The public spat is an extension of a 2025 patent battle in which Dreame won a first‑instance ruling that found Ecovacs liable and ordered roughly 8.87 million RMB in compensation. That judgment, and the counterclaims and recriminations that followed, set the stage for the present escalation from courtroom technicalities to virtual turf wars. The shift highlights how competition among major domestic players has broadened from product engineering to marketing tactics, platform influence and executive‑level branding.
The companies’ contrasting strengths help explain why the contest has become so heated. Ecovacs built its dominance on deep domestic roots: it accounted for roughly 30.4% of China’s online robot‑vacuum market in 2025 and shipped about 4.7 million units globally that year, with roughly 68–72% of its volume sold at home. That scale has delivered strong margins and a projected 2025 net profit of 1.7–1.8 billion RMB, driven in part by a high‑end product mix.
Dreame, by contrast, is an export‑led challenger. It derived close to 80% of revenue from overseas markets in 2025 and ranks first in market share across about 30 countries and regions, with particular strength in Europe.
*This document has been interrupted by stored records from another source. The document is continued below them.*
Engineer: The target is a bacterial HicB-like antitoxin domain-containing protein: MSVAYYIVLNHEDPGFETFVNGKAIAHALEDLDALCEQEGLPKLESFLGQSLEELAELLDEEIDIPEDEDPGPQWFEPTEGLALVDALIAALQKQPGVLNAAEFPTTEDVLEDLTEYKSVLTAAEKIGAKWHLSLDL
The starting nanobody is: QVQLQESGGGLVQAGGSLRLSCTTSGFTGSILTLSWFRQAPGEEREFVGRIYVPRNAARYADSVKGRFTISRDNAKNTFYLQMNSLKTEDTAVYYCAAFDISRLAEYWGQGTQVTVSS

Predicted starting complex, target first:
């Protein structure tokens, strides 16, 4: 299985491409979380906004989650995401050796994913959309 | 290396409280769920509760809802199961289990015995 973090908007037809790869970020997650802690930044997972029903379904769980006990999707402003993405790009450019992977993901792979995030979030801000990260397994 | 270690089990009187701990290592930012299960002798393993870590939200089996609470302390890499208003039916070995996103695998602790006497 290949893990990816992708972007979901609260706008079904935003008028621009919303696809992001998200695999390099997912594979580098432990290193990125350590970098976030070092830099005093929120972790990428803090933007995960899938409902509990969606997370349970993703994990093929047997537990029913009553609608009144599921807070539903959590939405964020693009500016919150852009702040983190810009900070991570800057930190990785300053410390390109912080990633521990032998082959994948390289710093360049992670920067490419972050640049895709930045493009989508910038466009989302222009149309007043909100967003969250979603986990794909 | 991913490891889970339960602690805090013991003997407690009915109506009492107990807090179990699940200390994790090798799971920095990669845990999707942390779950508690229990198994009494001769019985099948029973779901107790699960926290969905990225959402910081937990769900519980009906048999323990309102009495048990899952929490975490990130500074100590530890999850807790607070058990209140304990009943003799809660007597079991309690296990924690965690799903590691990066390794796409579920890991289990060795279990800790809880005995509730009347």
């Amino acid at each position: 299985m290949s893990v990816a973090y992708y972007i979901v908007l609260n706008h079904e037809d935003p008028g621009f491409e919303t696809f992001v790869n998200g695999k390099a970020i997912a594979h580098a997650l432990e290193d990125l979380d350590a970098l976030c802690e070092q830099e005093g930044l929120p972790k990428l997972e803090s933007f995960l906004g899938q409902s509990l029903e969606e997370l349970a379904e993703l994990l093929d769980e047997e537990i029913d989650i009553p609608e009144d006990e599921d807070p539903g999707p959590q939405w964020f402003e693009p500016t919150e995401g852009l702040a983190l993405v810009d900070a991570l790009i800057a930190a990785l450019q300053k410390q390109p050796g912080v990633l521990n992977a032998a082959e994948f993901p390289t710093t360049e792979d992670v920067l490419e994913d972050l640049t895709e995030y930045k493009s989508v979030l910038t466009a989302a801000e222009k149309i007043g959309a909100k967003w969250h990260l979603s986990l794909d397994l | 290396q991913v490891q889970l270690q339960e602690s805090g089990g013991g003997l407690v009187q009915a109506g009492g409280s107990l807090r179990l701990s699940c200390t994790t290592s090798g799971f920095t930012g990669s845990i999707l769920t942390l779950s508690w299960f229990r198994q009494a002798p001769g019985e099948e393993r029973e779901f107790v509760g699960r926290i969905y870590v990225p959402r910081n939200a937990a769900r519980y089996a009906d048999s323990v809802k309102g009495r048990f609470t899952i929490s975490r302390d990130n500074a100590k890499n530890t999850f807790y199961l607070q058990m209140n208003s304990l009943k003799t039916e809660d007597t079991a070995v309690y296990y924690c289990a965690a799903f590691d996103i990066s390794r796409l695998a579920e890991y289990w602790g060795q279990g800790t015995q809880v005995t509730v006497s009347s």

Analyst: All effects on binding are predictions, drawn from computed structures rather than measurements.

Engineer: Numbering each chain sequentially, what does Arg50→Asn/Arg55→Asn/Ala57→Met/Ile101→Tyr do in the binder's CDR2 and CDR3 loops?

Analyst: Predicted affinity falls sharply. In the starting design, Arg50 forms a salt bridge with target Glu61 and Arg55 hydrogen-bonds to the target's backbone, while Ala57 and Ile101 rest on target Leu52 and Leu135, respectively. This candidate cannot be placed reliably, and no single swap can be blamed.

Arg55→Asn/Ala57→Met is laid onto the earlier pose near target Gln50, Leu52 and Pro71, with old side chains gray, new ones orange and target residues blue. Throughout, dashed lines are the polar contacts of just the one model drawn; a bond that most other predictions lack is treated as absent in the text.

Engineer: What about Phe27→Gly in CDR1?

Global shipment figures show Dreame at roughly 3.4 million units in 2025, and IDC data suggest its overseas share outpaces its overall global share—evidence of a strategy built on international expansion rather than domestic penetration.
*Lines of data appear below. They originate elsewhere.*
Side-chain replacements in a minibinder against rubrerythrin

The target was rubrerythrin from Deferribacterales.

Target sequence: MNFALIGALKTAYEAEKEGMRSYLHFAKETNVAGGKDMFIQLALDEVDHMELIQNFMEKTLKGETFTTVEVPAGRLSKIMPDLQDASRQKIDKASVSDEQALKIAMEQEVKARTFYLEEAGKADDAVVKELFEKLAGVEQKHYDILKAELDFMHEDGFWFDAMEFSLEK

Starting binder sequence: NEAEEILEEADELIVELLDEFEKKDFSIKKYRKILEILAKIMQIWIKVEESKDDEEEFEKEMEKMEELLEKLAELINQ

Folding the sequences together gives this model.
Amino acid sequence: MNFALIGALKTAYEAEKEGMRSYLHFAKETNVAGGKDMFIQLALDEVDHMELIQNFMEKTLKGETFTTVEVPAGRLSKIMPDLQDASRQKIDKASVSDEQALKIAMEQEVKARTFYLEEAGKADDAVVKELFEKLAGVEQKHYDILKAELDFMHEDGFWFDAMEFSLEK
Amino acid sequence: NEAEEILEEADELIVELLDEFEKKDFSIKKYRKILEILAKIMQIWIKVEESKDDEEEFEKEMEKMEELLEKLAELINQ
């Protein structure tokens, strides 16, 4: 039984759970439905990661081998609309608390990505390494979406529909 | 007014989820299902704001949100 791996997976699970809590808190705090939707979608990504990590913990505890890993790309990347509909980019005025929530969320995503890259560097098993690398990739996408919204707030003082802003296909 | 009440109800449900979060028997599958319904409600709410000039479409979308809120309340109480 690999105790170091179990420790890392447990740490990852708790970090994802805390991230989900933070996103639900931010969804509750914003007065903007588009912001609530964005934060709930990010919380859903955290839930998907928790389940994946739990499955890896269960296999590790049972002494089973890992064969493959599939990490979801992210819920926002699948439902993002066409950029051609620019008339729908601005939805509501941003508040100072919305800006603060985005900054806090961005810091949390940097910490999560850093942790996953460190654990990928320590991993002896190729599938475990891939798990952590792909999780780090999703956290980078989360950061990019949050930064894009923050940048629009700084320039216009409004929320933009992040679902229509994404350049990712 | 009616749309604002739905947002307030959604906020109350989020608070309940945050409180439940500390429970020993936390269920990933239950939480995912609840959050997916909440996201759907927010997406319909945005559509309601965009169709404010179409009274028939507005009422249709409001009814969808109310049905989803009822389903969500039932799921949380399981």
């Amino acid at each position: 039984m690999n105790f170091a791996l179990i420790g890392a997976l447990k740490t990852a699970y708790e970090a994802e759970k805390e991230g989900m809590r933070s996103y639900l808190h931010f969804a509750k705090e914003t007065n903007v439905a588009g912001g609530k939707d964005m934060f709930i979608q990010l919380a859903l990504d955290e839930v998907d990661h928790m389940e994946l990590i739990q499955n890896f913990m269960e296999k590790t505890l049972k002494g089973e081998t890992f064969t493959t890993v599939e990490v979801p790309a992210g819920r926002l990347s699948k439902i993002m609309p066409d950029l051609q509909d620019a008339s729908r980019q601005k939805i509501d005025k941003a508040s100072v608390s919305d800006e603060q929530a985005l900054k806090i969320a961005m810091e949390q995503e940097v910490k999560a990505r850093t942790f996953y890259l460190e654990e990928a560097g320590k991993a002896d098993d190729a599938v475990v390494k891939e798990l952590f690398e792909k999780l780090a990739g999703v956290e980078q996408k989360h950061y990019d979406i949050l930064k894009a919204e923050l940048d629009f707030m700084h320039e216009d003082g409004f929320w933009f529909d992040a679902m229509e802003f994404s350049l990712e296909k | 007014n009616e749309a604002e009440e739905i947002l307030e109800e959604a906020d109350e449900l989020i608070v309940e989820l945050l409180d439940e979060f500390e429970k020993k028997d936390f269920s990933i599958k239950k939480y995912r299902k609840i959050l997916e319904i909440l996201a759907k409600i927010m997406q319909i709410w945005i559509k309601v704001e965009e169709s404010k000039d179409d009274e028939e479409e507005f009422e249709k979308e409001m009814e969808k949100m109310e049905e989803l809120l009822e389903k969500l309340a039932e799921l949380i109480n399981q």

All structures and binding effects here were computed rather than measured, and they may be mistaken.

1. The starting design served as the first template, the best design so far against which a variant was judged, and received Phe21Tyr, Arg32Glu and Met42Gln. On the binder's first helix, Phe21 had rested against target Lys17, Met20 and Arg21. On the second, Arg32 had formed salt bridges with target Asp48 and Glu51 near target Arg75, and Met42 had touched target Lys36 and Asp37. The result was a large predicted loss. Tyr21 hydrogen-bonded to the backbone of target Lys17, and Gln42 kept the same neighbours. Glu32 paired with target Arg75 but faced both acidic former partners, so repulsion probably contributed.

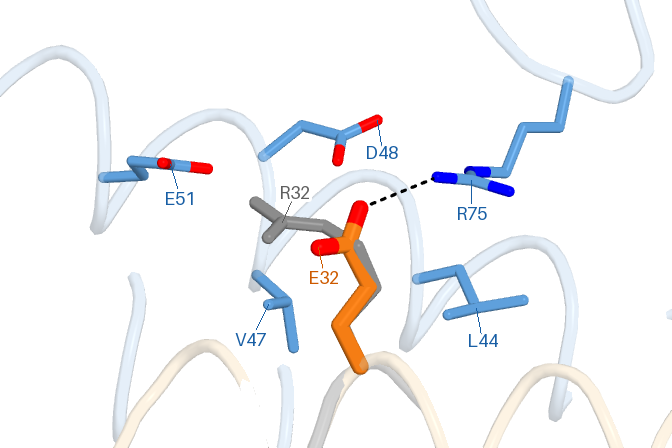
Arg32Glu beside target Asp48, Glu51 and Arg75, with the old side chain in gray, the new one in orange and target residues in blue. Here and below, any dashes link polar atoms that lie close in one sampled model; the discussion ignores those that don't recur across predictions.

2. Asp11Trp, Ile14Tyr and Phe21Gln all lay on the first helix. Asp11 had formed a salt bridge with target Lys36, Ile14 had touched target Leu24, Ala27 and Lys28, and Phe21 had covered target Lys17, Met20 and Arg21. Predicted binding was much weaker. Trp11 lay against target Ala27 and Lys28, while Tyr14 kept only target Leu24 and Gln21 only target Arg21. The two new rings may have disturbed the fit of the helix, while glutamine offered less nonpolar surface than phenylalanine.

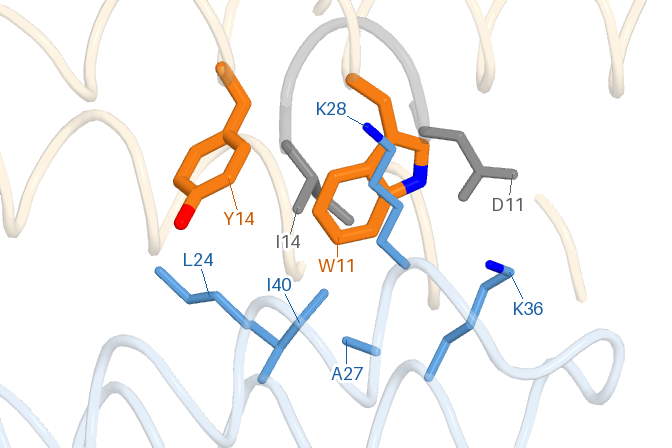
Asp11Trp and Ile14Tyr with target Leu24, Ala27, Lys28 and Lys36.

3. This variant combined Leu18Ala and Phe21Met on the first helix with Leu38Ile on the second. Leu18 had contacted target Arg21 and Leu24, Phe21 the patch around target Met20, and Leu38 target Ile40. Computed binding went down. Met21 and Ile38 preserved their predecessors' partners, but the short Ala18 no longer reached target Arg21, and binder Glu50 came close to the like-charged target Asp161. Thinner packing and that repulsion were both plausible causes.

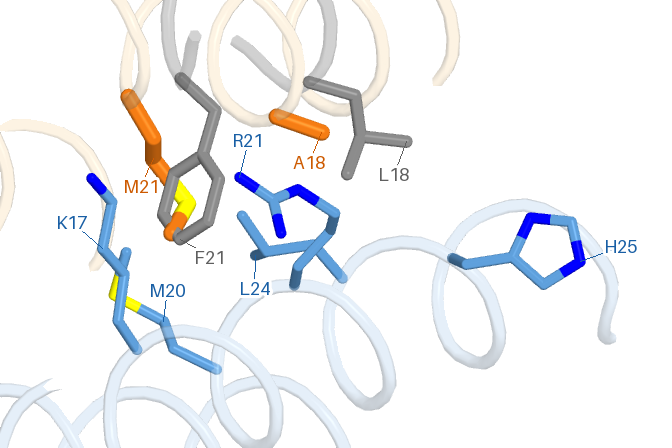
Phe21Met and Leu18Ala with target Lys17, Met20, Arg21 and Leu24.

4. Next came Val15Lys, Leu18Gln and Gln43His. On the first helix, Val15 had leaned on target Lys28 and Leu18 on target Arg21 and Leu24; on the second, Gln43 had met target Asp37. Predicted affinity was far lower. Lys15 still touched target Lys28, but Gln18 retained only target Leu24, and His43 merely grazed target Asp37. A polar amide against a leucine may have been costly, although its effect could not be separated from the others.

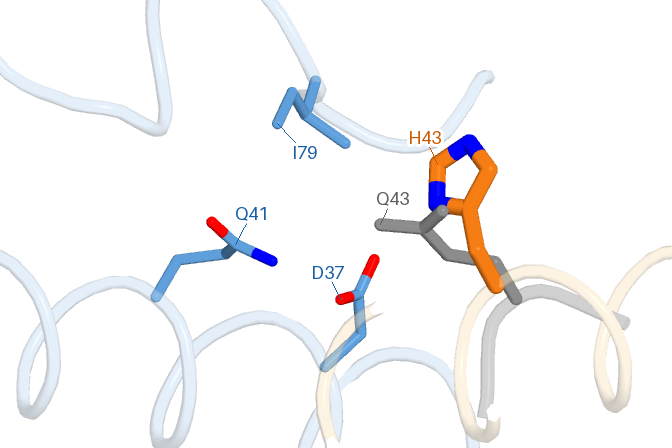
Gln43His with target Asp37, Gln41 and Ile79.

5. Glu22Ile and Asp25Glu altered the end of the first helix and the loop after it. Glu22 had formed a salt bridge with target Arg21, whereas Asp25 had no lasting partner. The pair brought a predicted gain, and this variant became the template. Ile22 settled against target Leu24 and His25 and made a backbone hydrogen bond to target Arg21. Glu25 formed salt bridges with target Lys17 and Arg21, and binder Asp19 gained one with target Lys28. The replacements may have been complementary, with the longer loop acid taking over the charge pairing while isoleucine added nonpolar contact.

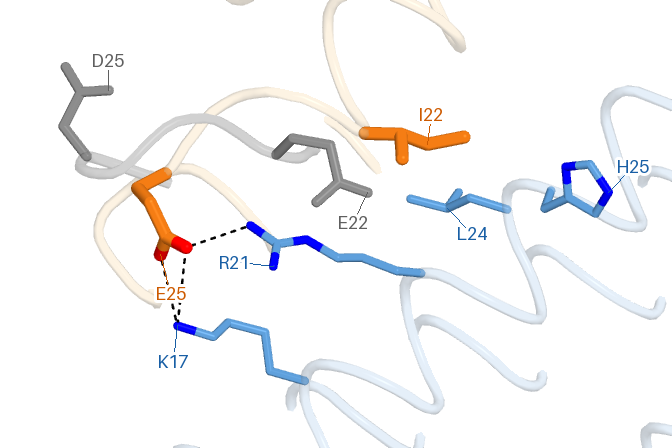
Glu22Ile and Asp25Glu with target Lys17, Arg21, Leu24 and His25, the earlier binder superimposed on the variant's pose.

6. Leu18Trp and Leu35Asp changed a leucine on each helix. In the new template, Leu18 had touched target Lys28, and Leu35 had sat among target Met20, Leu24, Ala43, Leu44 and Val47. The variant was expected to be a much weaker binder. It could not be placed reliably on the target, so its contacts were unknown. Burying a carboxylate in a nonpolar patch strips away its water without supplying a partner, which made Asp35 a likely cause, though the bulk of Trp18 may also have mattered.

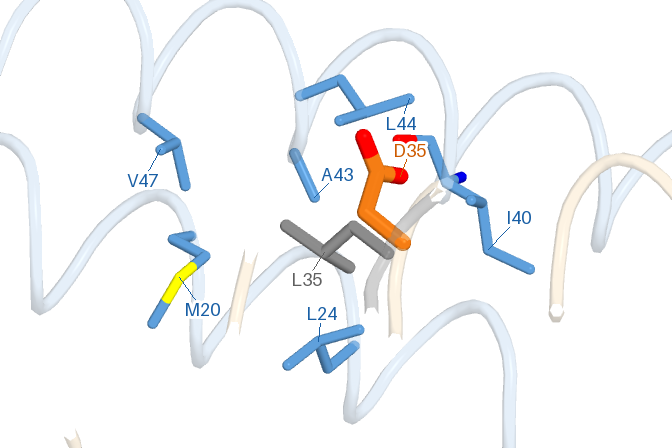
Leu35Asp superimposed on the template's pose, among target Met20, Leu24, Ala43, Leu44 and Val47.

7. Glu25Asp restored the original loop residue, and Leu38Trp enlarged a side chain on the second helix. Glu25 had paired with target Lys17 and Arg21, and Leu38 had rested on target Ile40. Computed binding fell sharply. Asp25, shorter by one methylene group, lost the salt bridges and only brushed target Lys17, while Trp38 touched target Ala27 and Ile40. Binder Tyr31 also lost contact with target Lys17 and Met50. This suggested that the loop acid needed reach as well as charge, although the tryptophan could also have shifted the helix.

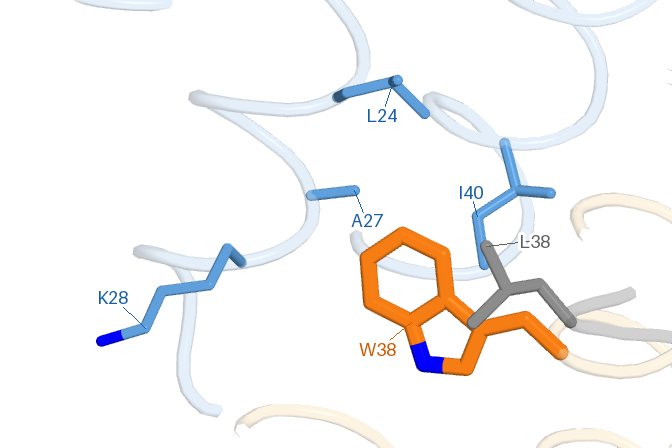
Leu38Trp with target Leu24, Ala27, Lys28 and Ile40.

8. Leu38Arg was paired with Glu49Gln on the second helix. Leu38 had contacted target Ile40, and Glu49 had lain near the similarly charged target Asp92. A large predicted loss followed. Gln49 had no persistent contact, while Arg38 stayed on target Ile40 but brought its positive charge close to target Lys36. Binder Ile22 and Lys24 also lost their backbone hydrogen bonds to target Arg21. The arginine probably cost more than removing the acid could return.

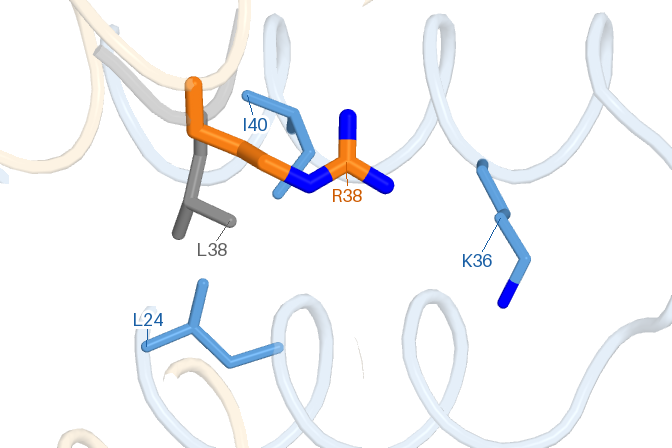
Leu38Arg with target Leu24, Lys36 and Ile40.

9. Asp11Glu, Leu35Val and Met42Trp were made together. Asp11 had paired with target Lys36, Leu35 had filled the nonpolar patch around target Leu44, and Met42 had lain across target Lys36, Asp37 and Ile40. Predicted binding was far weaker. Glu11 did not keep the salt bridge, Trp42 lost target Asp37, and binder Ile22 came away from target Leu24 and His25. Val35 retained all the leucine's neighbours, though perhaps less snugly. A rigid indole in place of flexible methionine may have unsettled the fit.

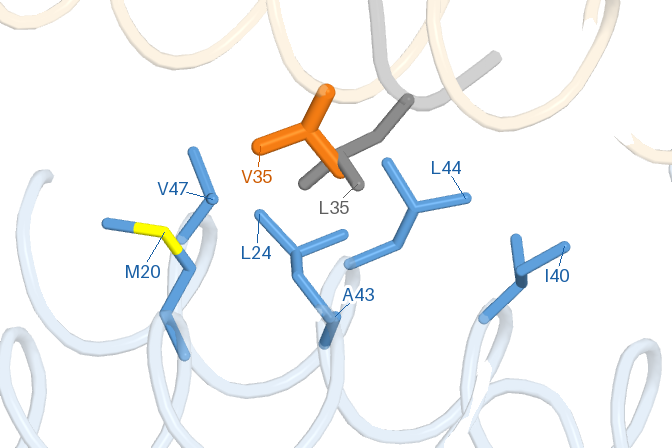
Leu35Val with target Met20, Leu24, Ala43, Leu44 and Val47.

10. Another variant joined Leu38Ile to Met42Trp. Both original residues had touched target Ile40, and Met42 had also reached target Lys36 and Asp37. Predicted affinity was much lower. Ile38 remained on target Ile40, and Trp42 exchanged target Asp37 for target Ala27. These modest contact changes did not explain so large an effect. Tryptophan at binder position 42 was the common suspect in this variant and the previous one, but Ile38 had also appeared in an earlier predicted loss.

That international success has turned into an aggressive push to reclaim domestic ground. Dreame’s high‑visibility appearance at China’s 2026 Spring Festival Gala and the founder’s media‑savvy social posts drove a spike in search interest and platform orders, markedly raising brand awareness at home. The company has been rapidly upgrading products, expanding a full‑scene smart‑home ecosystem and building a founder‑centric public image—moves aimed at converting overseas momentum into domestic market share.
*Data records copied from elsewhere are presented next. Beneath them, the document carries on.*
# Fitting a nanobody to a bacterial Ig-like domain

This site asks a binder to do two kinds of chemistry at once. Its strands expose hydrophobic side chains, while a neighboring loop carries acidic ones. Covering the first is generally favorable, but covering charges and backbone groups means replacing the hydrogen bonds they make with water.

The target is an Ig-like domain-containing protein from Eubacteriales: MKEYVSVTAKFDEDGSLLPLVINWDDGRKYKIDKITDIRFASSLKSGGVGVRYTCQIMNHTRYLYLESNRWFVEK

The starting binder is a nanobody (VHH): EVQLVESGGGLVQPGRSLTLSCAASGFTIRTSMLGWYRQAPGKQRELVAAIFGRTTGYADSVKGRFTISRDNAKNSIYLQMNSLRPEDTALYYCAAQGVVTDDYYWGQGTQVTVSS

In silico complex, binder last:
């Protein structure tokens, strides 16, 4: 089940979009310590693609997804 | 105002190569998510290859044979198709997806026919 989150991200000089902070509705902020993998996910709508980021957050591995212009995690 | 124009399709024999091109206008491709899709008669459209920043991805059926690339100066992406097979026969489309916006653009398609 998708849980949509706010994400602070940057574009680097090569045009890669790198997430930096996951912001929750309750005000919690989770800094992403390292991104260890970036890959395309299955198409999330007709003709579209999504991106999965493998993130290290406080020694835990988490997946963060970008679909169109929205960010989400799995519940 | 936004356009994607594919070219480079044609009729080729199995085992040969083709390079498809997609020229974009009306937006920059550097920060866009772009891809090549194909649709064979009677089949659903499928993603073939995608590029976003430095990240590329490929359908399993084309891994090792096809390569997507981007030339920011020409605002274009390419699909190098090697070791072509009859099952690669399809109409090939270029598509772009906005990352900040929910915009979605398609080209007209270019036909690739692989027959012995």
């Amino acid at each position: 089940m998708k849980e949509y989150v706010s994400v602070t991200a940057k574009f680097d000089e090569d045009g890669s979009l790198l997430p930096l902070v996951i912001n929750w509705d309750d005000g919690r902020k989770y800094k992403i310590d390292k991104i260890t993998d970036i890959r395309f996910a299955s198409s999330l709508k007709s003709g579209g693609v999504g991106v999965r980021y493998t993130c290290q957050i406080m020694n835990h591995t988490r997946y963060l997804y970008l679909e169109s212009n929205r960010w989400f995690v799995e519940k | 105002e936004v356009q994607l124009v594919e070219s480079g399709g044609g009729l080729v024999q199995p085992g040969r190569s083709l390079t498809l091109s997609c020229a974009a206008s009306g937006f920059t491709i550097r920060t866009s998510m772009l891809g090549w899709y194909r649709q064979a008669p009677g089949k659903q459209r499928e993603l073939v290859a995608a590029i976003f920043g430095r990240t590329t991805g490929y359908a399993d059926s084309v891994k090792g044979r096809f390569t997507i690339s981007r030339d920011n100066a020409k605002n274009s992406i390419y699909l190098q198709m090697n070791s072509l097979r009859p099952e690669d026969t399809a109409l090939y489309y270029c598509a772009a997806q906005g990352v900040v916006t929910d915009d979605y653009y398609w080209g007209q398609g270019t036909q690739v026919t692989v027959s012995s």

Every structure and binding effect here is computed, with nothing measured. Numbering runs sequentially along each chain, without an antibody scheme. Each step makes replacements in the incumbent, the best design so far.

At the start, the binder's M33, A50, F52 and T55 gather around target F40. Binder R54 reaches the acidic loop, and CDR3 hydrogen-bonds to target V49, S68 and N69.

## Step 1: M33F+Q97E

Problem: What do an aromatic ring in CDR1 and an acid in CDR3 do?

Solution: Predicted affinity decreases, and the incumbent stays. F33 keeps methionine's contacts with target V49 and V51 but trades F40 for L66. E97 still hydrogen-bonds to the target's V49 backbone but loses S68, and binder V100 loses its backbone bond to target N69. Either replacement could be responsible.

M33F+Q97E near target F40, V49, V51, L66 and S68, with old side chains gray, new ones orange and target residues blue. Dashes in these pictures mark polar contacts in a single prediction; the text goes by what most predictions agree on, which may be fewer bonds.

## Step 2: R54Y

Yet important differences remain. Ecovacs’ entrenched domestic distribution, higher online share and more profitable product mix give it a substantial structural advantage in China. Dreame lags on domestic retail penetration, offline channels and brand premiuming—weaknesses it is trying to remedy with marketing and public outreach. Meanwhile Ecovacs faces the opposite challenge: strong home performance coupled with a relative inability to translate that into overseas market share.
The public dispute over paid online commentary matters for reasons beyond corporate pride. It signals a new phase in the maturation of China’s consumer‑robot industry, one where legal, marketing and reputational arsenals are deployed alongside product roadmaps. For consumers and regulators, the episode raises questions about platform governance, the integrity of user reviews and where responsibility lies when corporate conflict spills into the public square.
Investors and competitors are watching closely. If the feud deepens, expect more legal action, intensified marketing spends and a sharper battle over distribution channels and platform influence. Smaller rivals may find openings amid the noise, while global buyers will watch how the contest affects product availability, after‑sales service and ecosystem interoperability. Ultimately, the outcome will shape not just which brand leads in China, but which playbook governs the global smart‑cleaning market as it scales.